Activity: Each line of the records that follow must come back exactly, with pictures skipped.

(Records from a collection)

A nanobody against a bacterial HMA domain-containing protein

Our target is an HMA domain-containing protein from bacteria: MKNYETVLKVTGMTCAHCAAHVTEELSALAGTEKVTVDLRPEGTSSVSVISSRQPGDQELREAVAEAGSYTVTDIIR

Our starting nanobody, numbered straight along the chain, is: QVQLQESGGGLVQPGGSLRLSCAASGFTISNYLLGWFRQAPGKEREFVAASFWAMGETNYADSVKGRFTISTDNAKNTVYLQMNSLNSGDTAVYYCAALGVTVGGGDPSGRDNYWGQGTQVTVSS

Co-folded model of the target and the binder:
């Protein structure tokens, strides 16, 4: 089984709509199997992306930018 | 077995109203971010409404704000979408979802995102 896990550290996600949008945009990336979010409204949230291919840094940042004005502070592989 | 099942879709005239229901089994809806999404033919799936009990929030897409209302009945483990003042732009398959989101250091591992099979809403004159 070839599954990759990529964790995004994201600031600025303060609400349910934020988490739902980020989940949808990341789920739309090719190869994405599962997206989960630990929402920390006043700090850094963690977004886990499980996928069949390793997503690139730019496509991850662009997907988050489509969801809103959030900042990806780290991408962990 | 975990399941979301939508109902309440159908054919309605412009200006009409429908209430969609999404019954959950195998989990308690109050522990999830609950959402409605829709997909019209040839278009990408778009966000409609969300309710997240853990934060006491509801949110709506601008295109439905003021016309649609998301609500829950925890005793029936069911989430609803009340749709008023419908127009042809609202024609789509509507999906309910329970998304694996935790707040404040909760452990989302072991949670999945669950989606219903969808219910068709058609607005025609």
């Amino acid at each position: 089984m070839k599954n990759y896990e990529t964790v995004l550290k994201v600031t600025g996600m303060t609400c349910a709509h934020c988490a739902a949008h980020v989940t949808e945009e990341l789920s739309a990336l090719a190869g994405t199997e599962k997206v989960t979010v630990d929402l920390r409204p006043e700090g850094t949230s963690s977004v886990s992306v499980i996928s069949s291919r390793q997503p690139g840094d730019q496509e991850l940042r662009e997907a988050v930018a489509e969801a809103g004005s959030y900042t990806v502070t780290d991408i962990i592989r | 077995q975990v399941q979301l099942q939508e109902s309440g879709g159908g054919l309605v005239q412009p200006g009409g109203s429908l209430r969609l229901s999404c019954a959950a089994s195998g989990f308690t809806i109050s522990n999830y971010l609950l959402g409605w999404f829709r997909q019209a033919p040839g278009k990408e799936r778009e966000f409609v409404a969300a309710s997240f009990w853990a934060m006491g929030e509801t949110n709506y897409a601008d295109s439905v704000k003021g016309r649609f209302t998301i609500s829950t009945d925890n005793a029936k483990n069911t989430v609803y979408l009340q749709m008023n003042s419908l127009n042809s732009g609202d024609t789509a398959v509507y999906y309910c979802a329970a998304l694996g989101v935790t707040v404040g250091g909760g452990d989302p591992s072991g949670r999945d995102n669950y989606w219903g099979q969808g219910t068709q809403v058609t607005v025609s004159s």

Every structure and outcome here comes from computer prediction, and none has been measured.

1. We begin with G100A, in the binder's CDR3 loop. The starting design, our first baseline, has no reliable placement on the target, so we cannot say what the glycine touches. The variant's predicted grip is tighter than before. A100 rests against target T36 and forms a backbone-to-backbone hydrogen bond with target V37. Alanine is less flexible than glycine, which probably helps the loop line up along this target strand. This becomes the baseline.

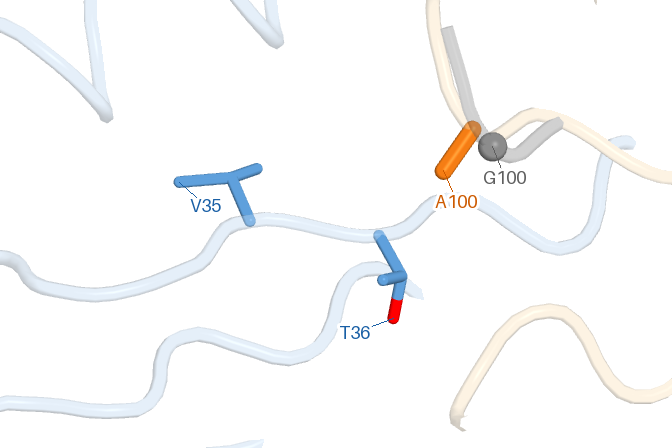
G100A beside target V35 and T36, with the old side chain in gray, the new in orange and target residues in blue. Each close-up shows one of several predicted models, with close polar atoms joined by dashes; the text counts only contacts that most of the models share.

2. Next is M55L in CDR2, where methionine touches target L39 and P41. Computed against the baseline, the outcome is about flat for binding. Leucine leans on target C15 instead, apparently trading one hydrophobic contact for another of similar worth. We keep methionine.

Output of the exercise:
A nanobody against a bacterial HMA domain-containing protein

Our target is an HMA domain-containing protein from bacteria: MKNYETVLKVTGMTCAHCAAHVTEELSALAGTEKVTVDLRPEGTSSVSVISSRQPGDQELREAVAEAGSYTVTDIIR

Our starting nanobody, numbered straight along the chain, is: QVQLQESGGGLVQPGGSLRLSCAASGFTISNYLLGWFRQAPGKEREFVAASFWAMGETNYADSVKGRFTISTDNAKNTVYLQMNSLNSGDTAVYYCAALGVTVGGGDPSGRDNYWGQGTQVTVSS

Co-folded model of the target and the binder:
């Protein structure tokens, strides 16, 4: 089984709509199997992306930018 | 077995109203971010409404704000979408979802995102 896990550290996600949008945009990336979010409204949230291919840094940042004005502070592989 | 099942879709005239229901089994809806999404033919799936009990929030897409209302009945483990003042732009398959989101250091591992099979809403004159 070839599954990759990529964790995004994201600031600025303060609400349910934020988490739902980020989940949808990341789920739309090719190869994405599962997206989960630990929402920390006043700090850094963690977004886990499980996928069949390793997503690139730019496509991850662009997907988050489509969801809103959030900042990806780290991408962990 | 975990399941979301939508109902309440159908054919309605412009200006009409429908209430969609999404019954959950195998989990308690109050522990999830609950959402409605829709997909019209040839278009990408778009966000409609969300309710997240853990934060006491509801949110709506601008295109439905003021016309649609998301609500829950925890005793029936069911989430609803009340749709008023419908127009042809609202024609789509509507999906309910329970998304694996935790707040404040909760452990989302072991949670999945669950989606219903969808219910068709058609607005025609």
């Amino acid at each position: 089984m070839k599954n990759y896990e990529t964790v995004l550290k994201v600031t600025g996600m303060t609400c349910a709509h934020c988490a739902a949008h980020v989940t949808e945009e990341l789920s739309a990336l090719a190869g994405t199997e599962k997206v989960t979010v630990d929402l920390r409204p006043e700090g850094t949230s963690s977004v886990s992306v499980i996928s069949s291919r390793q997503p690139g840094d730019q496509e991850l940042r662009e997907a988050v930018a489509e969801a809103g004005s959030y900042t990806v502070t780290d991408i962990i592989r | 077995q975990v399941q979301l099942q939508e109902s309440g879709g159908g054919l309605v005239q412009p200006g009409g109203s429908l209430r969609l229901s999404c019954a959950a089994s195998g989990f308690t809806i109050s522990n999830y971010l609950l959402g409605w999404f829709r997909q019209a033919p040839g278009k990408e799936r778009e966000f409609v409404a969300a309710s997240f009990w853990a934060m006491g929030e509801t949110n709506y897409a601008d295109s439905v704000k003021g016309r649609f209302t998301i609500s829950t009945d925890n005793a029936k483990n069911t989430v609803y979408l009340q749709m008023n003042s419908l127009n042809s732009g609202d024609t789509a398959v509507y999906y309910c979802a329970a998304l694996g989101v935790t707040v404040g250091g909760g452990d989302p591992s072991g949670r999945d995102n669950y989606w219903g099979q969808g219910t068709q809403v058609t607005v025609s004159s």

Every structure and outcome here comes from computer prediction, and none has been measured.

1. We begin with G100A, in the binder's CDR3 loop. The starting design, our first baseline, has no reliable placement on the target, so we cannot say what the glycine touches. The variant's predicted grip is tighter than before. A100 rests against target T36 and forms a backbone-to-backbone hydrogen bond with target V37. Alanine is less flexible than glycine, which probably helps the loop line up along this target strand. This becomes the baseline.

G100A beside target V35 and T36, with the old side chain in gray, the new in orange and target residues in blue. Each close-up shows one of several predicted models, with close polar atoms joined by dashes; the text counts only contacts that most of the models share.

2. Next is M55L in CDR2, where methionine touches target L39 and P41. Computed against the baseline, the outcome is about flat for binding. Leucine leans on target C15 instead, apparently trading one hydrophobic contact for another of similar worth. We keep methionine.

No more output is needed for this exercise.